Data excerpts:
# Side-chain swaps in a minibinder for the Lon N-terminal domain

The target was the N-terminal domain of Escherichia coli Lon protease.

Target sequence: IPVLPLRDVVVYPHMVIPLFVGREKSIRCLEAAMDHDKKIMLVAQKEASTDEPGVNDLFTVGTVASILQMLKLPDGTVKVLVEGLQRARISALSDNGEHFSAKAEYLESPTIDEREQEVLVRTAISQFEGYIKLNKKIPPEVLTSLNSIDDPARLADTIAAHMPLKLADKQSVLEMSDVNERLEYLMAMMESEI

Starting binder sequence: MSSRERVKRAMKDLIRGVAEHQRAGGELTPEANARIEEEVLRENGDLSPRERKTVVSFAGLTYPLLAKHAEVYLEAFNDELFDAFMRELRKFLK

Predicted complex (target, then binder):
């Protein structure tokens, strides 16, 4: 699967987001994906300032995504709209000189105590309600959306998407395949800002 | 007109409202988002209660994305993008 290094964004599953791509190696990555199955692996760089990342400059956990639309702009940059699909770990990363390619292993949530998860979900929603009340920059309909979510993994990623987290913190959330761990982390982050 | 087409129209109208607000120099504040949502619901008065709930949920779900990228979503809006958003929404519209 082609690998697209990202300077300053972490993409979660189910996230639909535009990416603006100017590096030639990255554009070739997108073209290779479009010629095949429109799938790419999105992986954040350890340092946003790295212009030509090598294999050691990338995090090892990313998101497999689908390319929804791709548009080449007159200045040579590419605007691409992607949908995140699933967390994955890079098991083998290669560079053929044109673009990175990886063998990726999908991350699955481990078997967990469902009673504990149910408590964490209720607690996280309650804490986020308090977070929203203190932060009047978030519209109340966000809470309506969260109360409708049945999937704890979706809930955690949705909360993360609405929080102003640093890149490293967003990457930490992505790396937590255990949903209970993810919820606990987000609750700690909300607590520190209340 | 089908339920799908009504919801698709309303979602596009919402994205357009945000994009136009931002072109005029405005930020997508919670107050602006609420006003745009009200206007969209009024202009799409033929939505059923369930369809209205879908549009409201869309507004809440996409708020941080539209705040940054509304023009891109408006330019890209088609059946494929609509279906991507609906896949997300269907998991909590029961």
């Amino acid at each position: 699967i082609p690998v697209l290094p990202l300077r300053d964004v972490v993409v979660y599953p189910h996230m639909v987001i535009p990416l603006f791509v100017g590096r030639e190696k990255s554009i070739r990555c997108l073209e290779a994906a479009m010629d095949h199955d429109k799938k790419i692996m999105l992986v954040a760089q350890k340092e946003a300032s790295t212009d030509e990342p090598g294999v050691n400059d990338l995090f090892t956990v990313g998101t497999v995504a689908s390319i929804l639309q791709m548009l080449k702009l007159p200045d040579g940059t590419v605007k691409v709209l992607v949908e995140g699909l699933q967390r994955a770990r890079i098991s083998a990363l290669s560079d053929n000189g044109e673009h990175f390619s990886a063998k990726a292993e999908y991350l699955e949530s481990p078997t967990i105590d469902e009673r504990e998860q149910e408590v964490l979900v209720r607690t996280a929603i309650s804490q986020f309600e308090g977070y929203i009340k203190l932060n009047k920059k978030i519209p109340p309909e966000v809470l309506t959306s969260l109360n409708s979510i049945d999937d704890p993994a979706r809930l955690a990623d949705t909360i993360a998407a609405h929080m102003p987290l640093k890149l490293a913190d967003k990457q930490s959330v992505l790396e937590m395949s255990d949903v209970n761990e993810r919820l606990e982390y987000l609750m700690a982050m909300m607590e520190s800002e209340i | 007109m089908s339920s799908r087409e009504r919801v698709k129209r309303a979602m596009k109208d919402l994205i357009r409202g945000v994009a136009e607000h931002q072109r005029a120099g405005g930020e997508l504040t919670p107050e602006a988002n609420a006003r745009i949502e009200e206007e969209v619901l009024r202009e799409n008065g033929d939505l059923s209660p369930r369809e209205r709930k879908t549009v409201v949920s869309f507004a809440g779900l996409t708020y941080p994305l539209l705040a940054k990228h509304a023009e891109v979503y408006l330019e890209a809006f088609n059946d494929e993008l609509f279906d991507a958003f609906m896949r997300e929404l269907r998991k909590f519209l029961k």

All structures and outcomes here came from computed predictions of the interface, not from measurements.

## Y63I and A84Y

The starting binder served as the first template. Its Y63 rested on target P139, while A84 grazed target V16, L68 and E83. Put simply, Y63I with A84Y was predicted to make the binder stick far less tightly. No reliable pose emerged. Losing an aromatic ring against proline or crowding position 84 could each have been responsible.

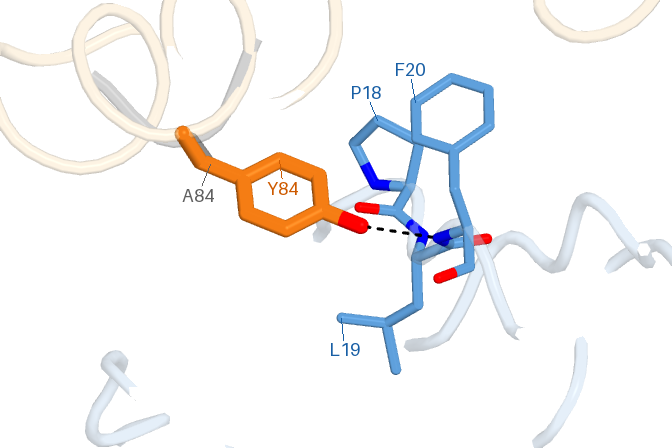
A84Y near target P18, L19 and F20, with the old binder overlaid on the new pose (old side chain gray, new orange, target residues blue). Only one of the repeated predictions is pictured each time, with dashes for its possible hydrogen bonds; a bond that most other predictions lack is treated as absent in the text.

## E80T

Try it:
Nothing but the lines from the first line of the data through the line with "The target was" should be returned, exactly as they appear, both ends included.

Reply:
# Side-chain swaps in a minibinder for the Lon N-terminal domain

The target was the N-terminal domain of Escherichia coli Lon protease.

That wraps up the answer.